Idaho’s plan to comply with federal education law receives top marks for high standards and quality tests. But education experts singled it out for poor measures of academic progress and flawed plans for identifying low-performing schools.
That’s according to a new analysis of 34 state plans released jointly Tuesday by Bellwether Education Partners and the Collaborative for Student Success.
“Idaho’s plan is built on high-quality standards and assessments and a straightforward set of indicators, and the plan intends to celebrate its highest-performing schools,” the joint analysis reads.
While the analysis leads with the good news, it goes downhill from there. Idaho received low marks for its education goals, academic progress, plans for identifying the lowest performing schools and more.
On several instances, the analysts criticize Idaho heavily for the way the state uses proficiency and growth for accountability.
“… The measure used for their accountability rating will be the higher of the two rankings. This is particularly problematic given the way Idaho has structured its growth measure, because a school could be given credit for making ‘growth’ even if no individual students were actually making annual progress,” the analysis states.
The analysis also faults Idaho for creating a “dashboard” based approach to accountability that presents multiple measures of student achievement data rather than a single, summative rating that ranks or compares all schools.
“Idaho has elected to use a dashboard rather than a summative rating, which will be difficult for parents to determine how a given school is performing, and how its performance compares with other schools’ performance,” the analysis states.
Lillian Lowery, a former superintendent of the Maryland State Department of Education, was one of 45 education experts who helped Bellwether and the Collaboration review the state plans for the new analysis.
She told reporters on a conference call Tuesday that parents, patrons and policy makers should pay particularly close attention to the state accountability systems.
“This system is an important tool for advancing equity,” Lowery said. “It does delineate for the public — writ large — what the state’s expectations are for all students.”
Jim Cowen, executive director of the Collaborative for Student Success, said his organization’s goals for releasing the analysis were to provide accountability of the states while highlighting best practices and pointing out areas of weakness.
In a statement released Tuesday, State Department of Education spokeswoman Allison Westfall said the Bellwether analysis was helpful and instructive. But she stressed the most valuable feedback comes from Idaho’s educators, parents, students and advocates.
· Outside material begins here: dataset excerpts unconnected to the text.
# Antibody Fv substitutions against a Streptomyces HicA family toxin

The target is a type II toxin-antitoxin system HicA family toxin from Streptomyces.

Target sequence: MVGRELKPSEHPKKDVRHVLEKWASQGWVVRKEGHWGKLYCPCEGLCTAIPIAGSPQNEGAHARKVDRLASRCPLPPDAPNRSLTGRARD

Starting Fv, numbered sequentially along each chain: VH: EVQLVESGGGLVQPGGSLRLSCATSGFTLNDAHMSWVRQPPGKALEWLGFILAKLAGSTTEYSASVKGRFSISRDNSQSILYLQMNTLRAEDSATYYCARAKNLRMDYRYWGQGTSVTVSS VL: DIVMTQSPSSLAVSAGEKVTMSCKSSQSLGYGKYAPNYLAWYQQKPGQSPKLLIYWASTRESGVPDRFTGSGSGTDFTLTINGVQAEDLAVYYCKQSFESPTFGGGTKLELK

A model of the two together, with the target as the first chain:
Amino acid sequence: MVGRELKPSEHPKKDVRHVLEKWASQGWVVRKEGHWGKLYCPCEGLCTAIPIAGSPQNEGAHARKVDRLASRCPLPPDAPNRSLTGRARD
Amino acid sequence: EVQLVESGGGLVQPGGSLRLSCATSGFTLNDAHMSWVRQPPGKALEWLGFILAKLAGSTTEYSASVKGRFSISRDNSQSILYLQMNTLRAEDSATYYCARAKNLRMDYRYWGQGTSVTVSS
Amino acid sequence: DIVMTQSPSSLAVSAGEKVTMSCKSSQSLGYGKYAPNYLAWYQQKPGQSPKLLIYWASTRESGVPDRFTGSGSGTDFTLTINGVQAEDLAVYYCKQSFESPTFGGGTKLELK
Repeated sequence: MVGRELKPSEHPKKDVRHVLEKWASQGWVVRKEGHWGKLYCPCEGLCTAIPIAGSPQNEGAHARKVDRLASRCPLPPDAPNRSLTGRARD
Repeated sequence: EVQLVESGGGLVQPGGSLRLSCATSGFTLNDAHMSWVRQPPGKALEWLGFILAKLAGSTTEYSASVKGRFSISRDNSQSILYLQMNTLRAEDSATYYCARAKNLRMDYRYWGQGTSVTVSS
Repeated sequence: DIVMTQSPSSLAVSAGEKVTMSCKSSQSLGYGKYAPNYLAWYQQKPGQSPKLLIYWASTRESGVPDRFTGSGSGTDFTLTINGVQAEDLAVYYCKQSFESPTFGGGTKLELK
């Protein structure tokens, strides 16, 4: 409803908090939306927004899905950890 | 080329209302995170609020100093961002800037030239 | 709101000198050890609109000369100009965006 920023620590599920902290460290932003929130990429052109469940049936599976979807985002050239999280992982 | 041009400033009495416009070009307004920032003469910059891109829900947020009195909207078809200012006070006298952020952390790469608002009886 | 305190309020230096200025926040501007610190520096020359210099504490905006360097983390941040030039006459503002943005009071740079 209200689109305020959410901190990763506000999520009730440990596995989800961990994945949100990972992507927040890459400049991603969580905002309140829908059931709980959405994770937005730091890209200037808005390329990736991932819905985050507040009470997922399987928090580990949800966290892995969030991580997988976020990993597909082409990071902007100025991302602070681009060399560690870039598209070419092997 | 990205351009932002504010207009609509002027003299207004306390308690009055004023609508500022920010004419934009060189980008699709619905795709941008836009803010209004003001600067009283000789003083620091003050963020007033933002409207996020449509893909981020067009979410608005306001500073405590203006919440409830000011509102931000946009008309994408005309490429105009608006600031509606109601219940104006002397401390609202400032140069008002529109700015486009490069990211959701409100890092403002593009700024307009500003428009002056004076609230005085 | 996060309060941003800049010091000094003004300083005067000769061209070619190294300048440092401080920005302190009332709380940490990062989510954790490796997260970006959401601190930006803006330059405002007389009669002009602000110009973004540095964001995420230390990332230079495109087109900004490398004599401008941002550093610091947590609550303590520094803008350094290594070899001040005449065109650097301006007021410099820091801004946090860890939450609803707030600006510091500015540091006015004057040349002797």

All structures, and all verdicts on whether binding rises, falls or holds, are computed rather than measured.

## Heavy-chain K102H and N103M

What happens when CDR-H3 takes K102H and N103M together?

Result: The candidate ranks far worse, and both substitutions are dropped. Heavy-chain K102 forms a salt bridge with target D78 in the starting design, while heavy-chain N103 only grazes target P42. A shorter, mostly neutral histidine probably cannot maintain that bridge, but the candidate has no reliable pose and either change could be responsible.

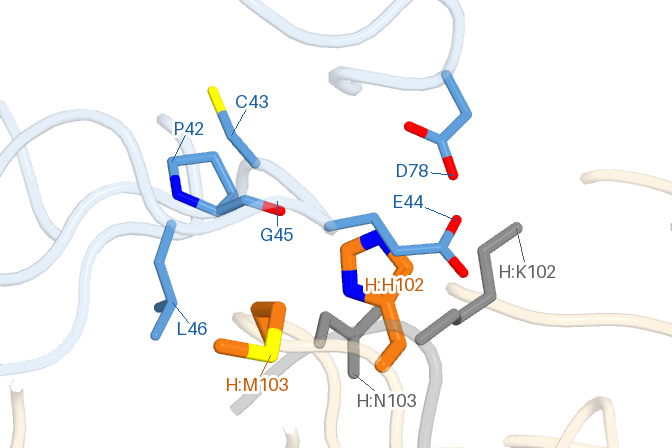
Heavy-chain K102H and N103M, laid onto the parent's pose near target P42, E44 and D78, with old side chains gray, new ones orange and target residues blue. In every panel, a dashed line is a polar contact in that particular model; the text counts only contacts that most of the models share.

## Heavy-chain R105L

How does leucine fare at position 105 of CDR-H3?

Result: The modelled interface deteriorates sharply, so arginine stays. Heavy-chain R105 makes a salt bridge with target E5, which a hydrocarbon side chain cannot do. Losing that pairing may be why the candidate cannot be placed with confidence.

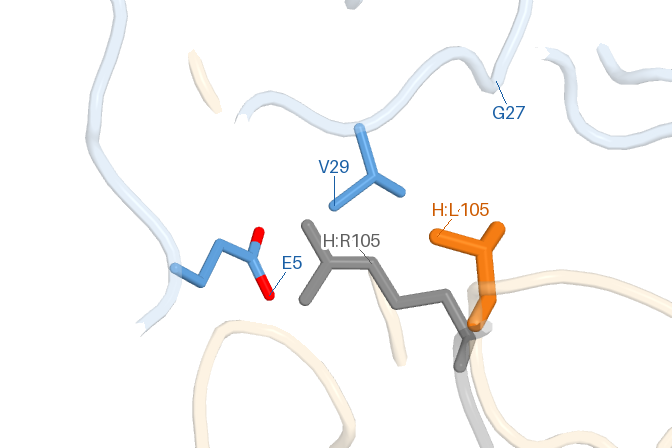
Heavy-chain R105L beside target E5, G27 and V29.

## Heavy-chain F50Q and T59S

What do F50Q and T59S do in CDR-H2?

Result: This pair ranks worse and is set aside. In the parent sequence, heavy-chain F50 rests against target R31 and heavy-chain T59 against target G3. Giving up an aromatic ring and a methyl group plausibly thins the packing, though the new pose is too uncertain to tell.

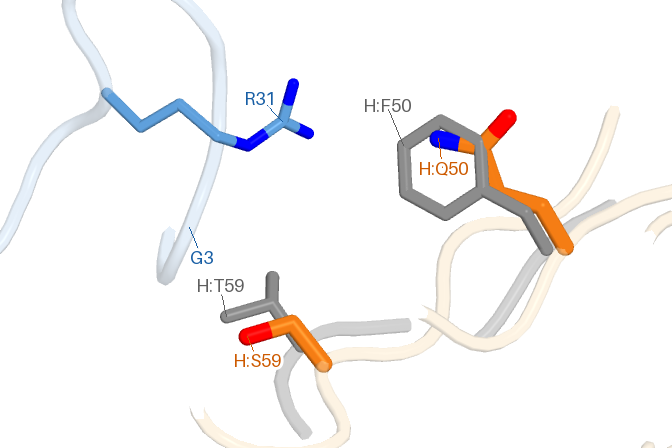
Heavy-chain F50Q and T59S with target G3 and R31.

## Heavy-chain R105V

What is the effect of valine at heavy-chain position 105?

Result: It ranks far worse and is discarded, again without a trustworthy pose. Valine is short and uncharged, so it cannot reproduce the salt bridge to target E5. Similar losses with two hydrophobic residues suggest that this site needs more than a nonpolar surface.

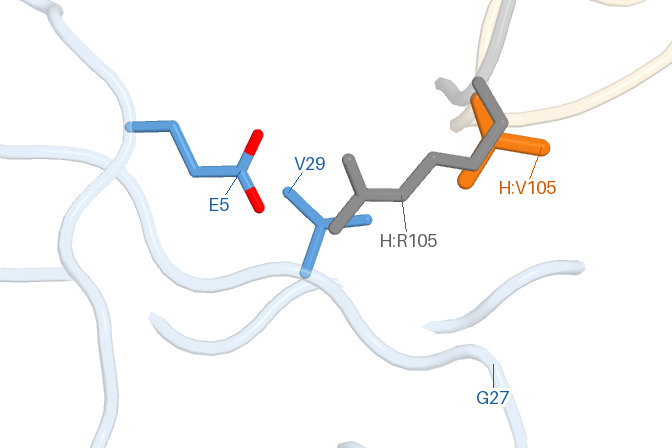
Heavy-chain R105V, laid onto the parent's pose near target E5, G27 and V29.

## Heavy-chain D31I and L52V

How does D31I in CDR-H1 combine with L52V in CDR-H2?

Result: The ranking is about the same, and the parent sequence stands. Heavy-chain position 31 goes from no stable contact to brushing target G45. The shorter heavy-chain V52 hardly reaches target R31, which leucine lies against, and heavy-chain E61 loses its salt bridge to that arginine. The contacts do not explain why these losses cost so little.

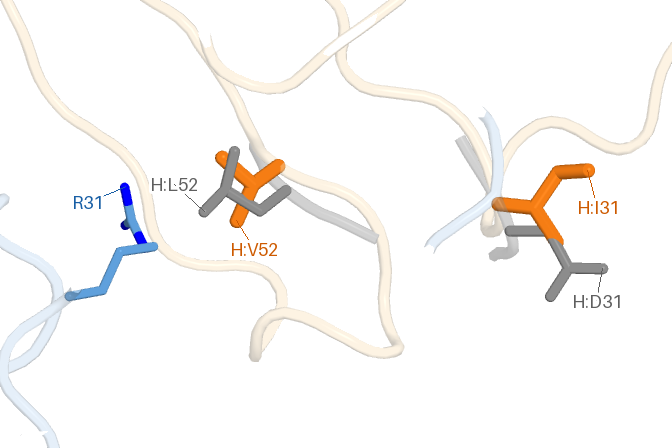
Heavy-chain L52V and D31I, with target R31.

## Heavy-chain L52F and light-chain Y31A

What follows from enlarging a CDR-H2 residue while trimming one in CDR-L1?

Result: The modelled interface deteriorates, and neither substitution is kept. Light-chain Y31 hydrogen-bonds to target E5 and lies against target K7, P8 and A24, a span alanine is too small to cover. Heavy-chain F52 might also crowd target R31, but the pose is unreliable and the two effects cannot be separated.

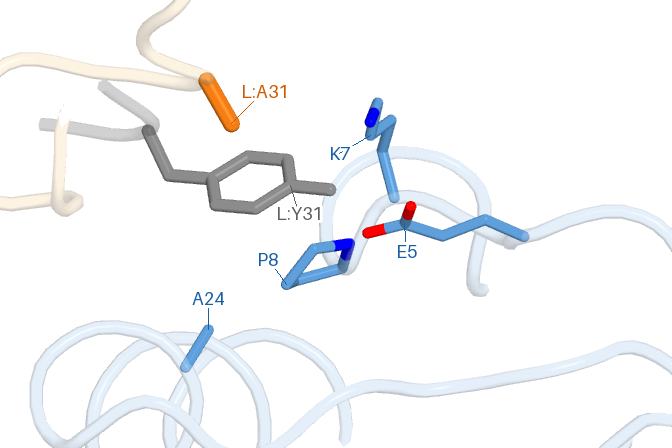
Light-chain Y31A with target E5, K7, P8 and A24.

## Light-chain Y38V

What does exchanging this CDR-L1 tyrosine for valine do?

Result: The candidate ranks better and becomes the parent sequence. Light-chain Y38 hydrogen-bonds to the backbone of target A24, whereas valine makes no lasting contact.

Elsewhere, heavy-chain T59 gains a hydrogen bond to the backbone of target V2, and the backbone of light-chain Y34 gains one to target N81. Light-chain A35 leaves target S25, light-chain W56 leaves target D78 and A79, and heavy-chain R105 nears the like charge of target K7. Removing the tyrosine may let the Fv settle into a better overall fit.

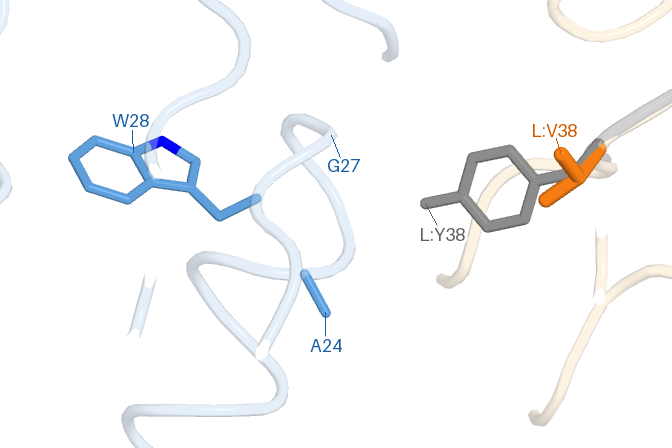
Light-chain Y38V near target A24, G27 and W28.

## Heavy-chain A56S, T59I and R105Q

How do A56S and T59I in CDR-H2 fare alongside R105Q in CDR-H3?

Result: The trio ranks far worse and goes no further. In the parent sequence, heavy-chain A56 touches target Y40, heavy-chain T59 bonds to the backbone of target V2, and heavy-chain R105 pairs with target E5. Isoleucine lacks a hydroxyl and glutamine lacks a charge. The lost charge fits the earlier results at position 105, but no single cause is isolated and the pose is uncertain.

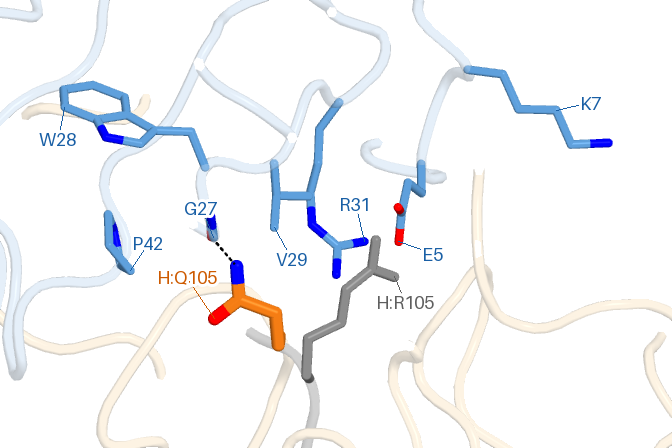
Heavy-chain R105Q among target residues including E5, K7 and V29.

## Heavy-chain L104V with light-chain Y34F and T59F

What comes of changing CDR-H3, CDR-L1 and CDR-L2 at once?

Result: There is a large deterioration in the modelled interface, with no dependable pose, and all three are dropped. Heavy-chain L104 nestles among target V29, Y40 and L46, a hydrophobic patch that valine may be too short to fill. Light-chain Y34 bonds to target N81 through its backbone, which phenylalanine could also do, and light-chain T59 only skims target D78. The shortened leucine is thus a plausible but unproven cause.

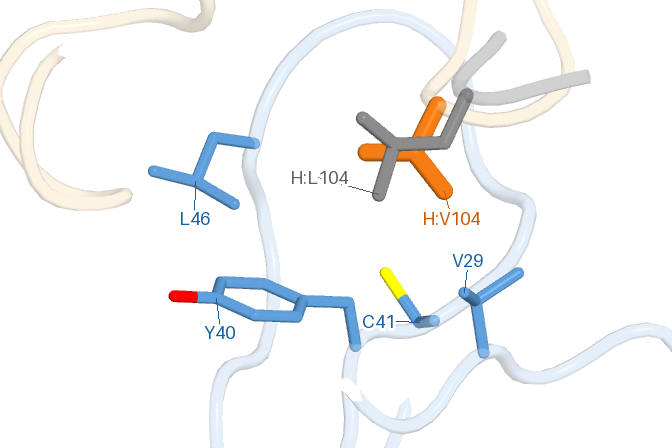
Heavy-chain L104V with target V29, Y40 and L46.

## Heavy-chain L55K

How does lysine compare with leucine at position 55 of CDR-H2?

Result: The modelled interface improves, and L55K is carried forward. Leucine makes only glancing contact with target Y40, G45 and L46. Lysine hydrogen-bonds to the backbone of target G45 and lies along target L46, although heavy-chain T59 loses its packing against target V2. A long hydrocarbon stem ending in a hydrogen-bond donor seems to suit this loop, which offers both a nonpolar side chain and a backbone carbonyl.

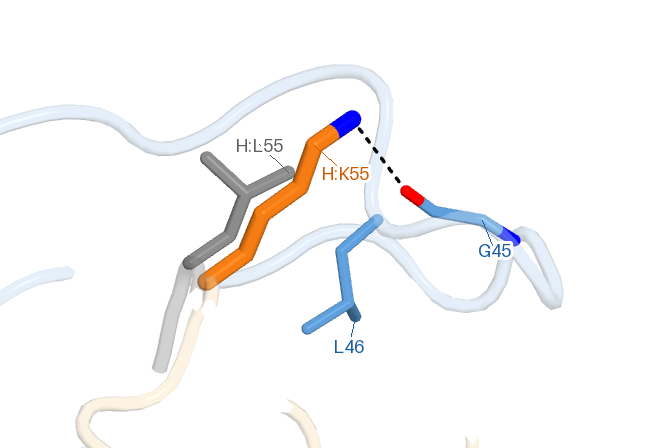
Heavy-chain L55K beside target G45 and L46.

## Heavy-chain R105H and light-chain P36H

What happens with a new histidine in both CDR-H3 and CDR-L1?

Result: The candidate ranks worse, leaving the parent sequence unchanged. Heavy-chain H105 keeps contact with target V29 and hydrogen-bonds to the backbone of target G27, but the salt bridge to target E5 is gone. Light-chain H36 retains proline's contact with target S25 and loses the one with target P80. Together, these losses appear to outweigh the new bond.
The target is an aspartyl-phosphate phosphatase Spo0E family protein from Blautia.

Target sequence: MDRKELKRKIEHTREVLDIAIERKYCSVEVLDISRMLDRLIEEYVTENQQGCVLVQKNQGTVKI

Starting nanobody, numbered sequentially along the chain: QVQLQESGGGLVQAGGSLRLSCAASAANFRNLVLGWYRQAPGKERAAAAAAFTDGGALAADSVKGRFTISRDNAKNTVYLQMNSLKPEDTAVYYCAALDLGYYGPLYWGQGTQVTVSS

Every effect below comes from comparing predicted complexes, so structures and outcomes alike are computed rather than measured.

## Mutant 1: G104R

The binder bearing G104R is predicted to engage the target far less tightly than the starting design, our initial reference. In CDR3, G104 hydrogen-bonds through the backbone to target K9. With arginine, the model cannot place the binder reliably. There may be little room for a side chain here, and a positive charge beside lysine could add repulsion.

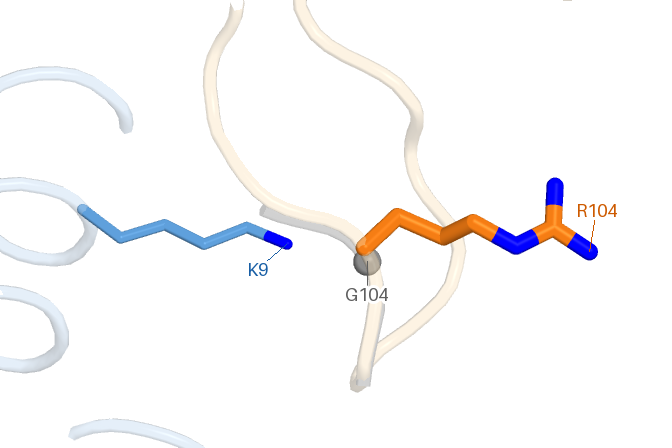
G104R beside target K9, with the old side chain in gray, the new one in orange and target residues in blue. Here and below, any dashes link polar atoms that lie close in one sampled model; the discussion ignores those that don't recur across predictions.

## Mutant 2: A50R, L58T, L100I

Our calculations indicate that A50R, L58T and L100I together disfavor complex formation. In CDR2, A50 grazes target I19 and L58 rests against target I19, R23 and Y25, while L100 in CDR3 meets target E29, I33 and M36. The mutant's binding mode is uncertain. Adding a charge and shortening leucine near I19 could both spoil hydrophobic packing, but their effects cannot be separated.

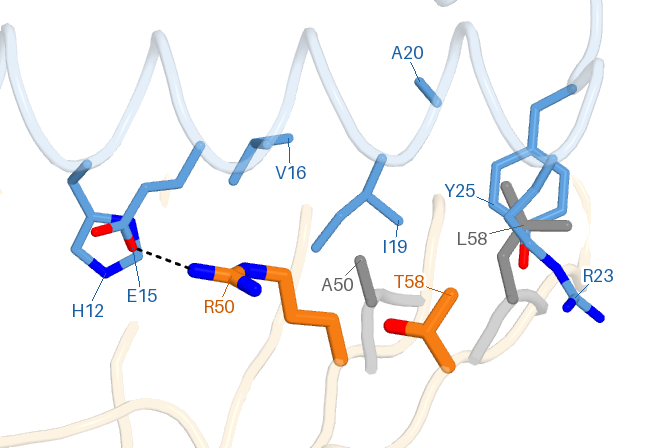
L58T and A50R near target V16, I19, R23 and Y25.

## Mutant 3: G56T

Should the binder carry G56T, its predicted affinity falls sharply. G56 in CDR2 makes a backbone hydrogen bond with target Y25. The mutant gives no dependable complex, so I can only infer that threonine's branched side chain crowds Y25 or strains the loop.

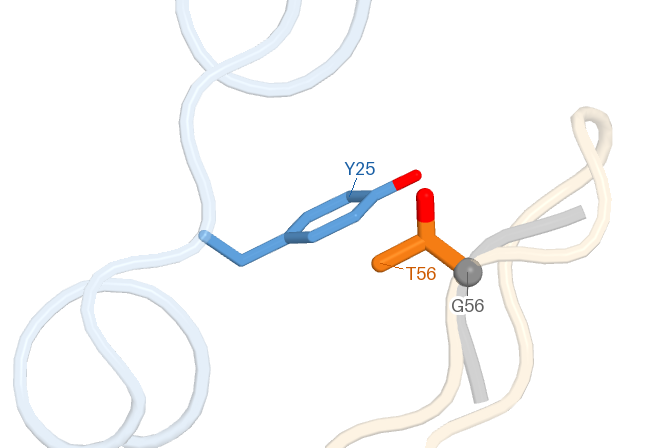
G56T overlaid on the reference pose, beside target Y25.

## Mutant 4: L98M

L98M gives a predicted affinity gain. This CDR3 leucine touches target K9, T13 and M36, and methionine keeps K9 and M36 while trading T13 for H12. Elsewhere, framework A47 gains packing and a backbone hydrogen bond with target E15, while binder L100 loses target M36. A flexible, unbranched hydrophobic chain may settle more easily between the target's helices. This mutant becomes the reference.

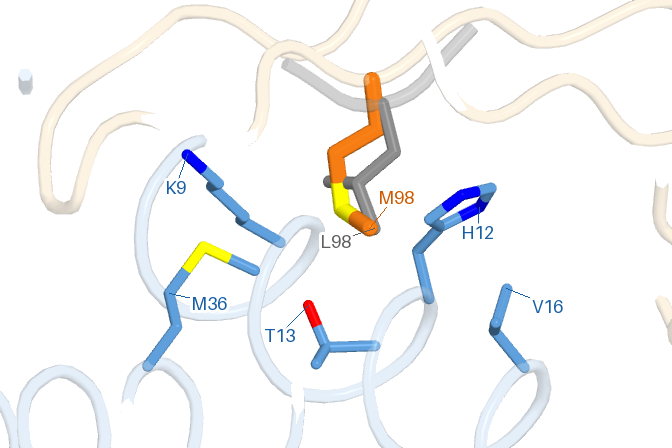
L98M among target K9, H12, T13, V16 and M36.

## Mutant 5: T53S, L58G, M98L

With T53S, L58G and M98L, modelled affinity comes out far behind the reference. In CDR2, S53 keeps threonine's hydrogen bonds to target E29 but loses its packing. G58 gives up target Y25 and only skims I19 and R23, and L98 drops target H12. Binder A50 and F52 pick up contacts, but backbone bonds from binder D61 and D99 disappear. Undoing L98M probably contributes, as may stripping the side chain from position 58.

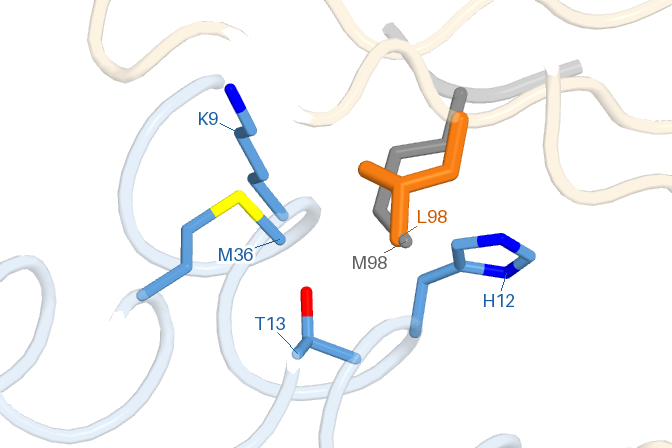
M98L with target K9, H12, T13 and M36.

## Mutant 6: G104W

“Idaho is one of only five states that received the highest-possible rating (5) for their assessment systems, the backbone of an accountability framework,” Westfall said. “Bellwether’s positive assessment of that and other Idaho plan components is encouraging as we move forward, but we also are paying keen attention to components — such as incentives for academic progress and a framework for identifying additional targeted support — that drew lower ratings.”
The Bellwether/Collaborative analysts were not the only outside groups to criticize Idaho’s dashboard model. Last month, the Thomas B. Fordham Institute released a review of ESSA plans that criticized Idaho’s reliance on a data dashboard “with myriad data points and no bottom line for reporting school quality to parents, beyond identifying their very worst schools, as required by federal law.”
Idaho education leaders who developed the ESSA plan said they purposely chose a dashboard model because Idahoans who provided feedback into the plan were opposed to a summative rating reminiscent of the five-star rating system state leaders repealed in 2014.
In recent weeks, several outside consultants and education groups have weighed in on Idaho’s ESSA plan. But Secretary of Education Betsy DeVos and the U.S. Department of Education have the ultimate say in whether the plan is approved or sent back for potential changes.
As of Tuesday afternoon, the SDE had yet to hear a response from DeVos or the feds, Westfall said. State leaders submitted the plan to the feds on Sept. 13. DeVos has 120 days, or about four months from when it was submitted, to respond.
Passed in December 2015, the Every Student Succeeds Act is a federal education law that replaced No Child Left Behind and shifts authority over education policy away from the federal government and toward the states and local school districts.
Idaho’s ESSA compliance plan is important because it outlines the state’s goals for education, creates an accountability system, describes how local education leaders will implement nine federal programs and represents Idaho’s application for about $83 million in annual federal funding.